• **PROVIDED RECORDS**

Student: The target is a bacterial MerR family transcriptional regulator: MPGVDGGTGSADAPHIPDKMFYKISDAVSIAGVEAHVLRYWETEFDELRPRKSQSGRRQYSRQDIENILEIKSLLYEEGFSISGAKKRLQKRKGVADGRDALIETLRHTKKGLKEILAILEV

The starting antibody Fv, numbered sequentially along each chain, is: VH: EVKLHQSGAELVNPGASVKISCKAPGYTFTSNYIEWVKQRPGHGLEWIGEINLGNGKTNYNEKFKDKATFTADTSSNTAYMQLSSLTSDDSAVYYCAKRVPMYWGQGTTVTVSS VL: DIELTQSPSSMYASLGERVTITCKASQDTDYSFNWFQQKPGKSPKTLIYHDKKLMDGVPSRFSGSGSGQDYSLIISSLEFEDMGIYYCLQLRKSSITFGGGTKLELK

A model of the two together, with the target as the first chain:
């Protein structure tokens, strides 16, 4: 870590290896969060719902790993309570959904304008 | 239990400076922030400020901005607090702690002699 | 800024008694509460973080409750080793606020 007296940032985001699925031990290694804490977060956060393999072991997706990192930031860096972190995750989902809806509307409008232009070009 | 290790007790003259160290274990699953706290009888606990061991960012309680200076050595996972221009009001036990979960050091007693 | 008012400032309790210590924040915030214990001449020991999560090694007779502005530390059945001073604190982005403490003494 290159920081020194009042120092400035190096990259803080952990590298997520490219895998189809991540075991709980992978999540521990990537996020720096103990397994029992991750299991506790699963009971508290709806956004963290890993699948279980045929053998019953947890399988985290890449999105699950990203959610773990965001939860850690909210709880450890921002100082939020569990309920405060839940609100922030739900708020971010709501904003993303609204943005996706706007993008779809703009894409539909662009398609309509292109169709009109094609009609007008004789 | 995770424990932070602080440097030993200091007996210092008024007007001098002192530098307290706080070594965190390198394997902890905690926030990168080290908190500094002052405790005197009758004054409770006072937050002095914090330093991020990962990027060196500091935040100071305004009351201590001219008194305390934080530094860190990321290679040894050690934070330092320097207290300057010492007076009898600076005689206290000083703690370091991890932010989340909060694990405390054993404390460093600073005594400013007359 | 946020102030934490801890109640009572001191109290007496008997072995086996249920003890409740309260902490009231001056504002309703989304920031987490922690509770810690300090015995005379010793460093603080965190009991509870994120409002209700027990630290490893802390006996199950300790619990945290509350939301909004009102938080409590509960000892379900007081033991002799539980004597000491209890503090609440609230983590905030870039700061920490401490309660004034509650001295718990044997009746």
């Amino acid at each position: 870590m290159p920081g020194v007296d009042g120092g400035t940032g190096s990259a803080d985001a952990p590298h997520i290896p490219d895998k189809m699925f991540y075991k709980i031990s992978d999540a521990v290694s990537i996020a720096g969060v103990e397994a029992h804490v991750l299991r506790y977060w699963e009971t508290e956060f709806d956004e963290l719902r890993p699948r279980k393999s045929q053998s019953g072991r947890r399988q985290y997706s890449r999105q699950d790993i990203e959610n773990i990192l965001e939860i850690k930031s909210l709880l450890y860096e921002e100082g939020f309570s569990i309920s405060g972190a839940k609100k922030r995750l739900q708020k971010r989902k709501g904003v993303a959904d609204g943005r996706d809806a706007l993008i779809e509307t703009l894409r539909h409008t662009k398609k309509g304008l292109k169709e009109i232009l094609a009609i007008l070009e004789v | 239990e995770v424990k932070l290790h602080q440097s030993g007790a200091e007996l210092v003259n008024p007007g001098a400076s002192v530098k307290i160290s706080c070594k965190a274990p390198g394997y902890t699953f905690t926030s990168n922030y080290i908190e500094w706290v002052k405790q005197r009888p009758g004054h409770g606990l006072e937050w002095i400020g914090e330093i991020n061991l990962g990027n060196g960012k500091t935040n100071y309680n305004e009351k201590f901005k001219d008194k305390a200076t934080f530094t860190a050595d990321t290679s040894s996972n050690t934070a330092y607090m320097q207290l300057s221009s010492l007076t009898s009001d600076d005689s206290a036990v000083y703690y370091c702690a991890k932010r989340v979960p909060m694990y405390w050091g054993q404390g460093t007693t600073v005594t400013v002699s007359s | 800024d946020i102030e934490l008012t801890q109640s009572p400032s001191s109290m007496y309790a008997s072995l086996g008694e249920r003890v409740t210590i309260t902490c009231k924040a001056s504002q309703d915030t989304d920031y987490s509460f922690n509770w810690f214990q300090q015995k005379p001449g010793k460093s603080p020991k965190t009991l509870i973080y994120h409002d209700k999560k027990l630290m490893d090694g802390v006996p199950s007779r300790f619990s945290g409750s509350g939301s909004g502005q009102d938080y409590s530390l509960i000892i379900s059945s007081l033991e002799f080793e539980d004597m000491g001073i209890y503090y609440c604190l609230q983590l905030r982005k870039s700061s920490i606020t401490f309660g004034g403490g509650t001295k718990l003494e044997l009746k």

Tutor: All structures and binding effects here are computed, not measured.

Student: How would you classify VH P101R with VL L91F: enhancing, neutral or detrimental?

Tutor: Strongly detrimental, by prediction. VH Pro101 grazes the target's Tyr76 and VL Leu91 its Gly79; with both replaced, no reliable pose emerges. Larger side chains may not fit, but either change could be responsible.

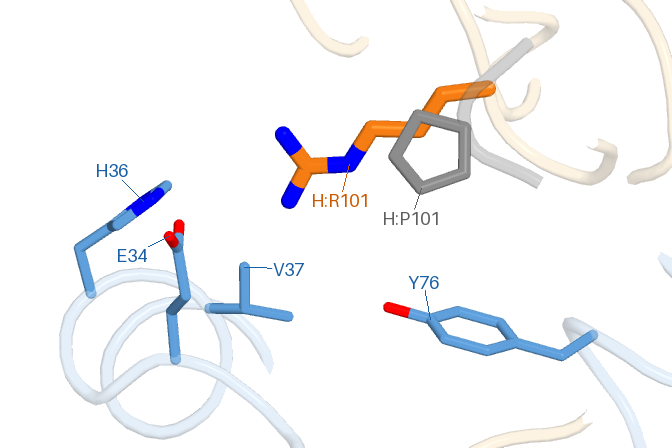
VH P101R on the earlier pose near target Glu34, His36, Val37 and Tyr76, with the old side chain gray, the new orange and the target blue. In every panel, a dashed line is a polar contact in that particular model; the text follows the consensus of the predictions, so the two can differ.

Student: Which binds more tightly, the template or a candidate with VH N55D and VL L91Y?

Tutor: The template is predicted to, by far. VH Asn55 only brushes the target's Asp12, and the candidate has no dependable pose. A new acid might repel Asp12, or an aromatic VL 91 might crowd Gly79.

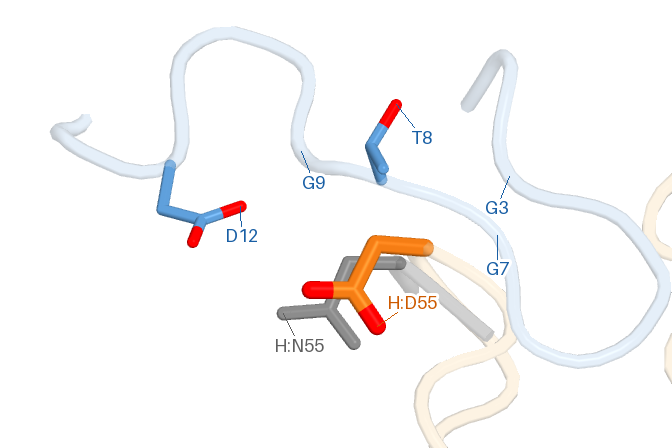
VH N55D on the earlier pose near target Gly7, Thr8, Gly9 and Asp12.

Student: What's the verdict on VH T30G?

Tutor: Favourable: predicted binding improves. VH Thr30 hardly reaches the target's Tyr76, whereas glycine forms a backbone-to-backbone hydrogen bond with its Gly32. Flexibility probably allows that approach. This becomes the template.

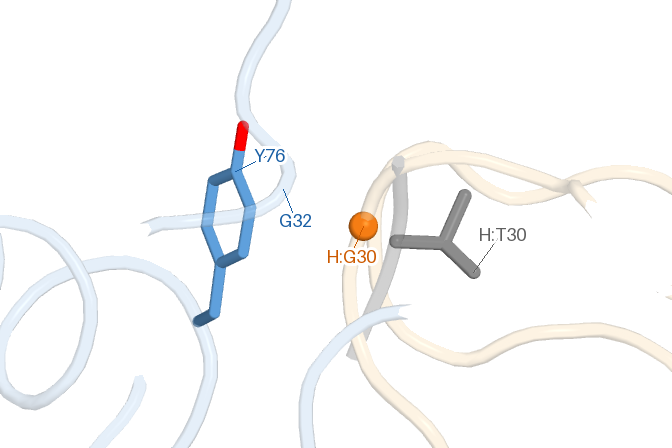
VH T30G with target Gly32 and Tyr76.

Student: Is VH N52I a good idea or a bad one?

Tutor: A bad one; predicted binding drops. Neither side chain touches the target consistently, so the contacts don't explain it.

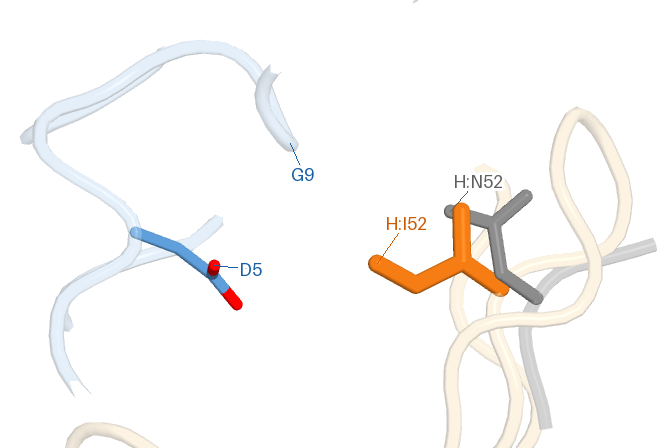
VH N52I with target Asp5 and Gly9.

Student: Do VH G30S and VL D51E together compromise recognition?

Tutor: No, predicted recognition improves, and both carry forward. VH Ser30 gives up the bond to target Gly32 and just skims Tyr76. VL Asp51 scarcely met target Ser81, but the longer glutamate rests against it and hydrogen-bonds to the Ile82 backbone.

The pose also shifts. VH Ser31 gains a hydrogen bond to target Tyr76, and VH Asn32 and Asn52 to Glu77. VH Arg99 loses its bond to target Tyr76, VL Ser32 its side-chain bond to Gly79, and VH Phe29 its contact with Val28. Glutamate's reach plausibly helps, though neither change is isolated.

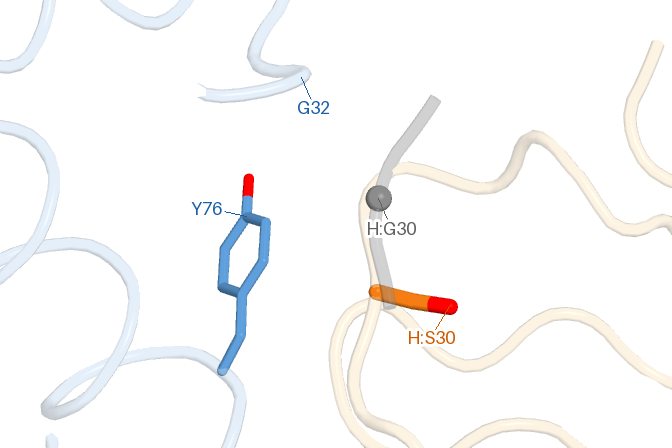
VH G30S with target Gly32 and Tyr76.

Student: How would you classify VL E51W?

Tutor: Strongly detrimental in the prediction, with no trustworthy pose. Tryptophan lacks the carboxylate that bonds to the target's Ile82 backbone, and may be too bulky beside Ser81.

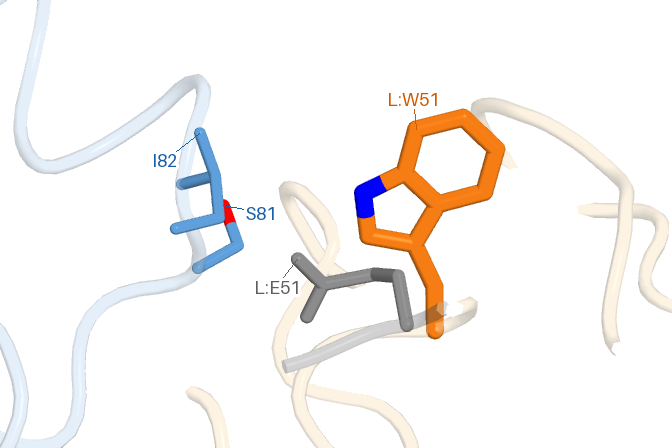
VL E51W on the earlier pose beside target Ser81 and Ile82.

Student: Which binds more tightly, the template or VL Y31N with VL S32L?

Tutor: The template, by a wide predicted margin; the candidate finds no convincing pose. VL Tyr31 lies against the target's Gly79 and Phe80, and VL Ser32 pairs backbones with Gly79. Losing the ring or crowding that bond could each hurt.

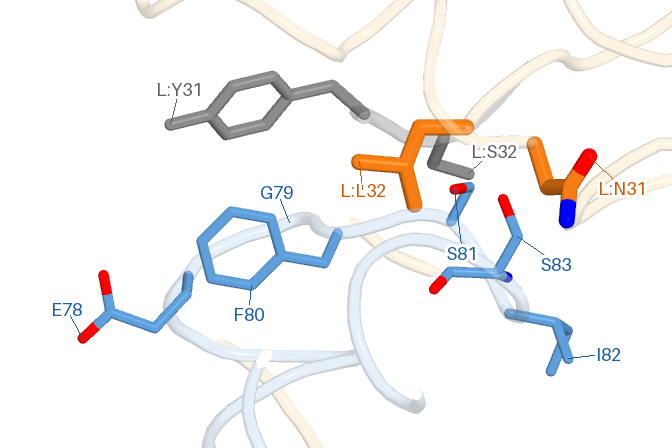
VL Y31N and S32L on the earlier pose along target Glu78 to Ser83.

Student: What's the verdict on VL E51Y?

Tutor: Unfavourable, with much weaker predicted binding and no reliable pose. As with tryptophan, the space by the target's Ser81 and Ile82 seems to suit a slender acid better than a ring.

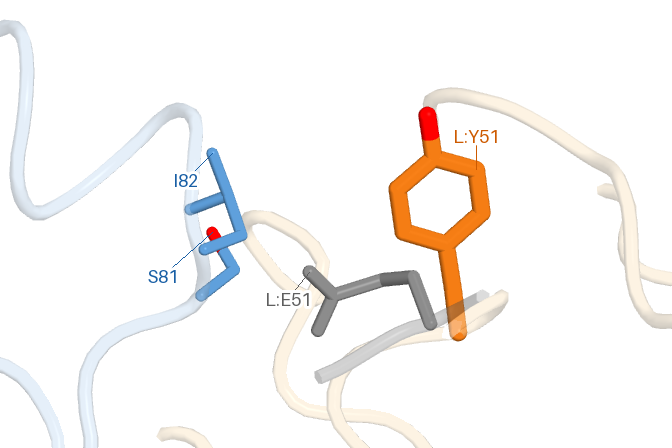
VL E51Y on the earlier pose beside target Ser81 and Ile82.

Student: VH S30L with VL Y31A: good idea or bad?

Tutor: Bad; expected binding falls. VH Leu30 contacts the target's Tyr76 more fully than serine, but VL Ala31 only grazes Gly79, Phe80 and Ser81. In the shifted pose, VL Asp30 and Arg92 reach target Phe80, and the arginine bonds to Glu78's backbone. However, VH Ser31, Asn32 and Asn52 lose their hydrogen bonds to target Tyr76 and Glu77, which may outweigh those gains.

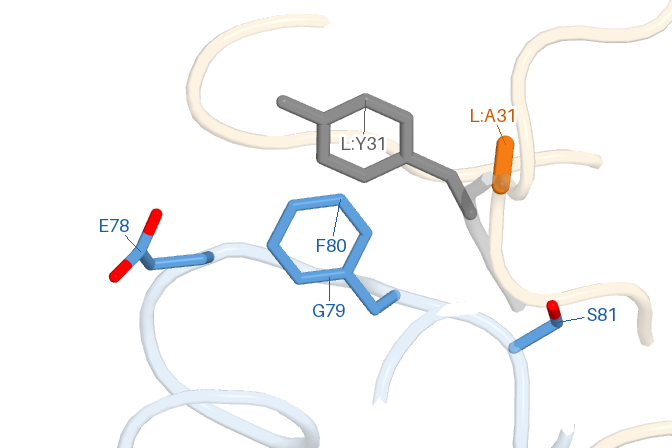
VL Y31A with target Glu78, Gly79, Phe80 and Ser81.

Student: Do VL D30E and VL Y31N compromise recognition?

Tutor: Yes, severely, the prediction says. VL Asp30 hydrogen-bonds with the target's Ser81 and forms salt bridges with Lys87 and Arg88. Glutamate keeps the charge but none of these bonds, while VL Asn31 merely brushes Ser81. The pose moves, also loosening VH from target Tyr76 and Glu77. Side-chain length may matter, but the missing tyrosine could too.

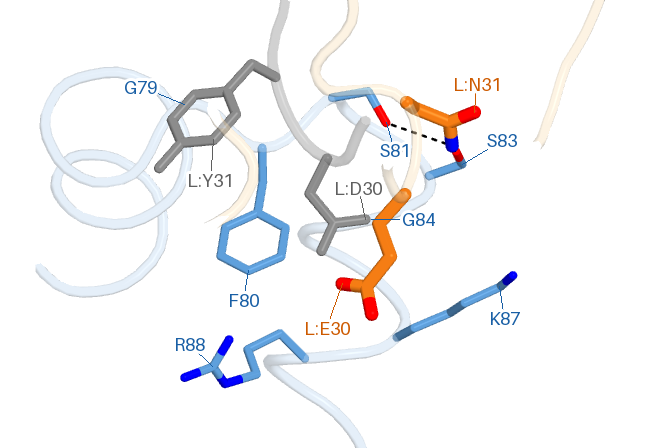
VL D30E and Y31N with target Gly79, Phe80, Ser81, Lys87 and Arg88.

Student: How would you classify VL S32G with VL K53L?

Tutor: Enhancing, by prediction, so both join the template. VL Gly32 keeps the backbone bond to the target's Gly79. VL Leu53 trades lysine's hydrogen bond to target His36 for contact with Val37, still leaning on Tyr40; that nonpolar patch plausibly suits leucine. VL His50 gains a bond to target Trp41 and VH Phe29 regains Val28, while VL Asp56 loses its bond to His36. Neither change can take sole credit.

• **EXERCISE GOAL**
Every line in the records that holds the word "good" should be copied into the answer.

• **TASK SOLUTION**
Student: Is VH N52I a good idea or a bad one?
Student: VH S30L with VL Y31A: good idea or bad?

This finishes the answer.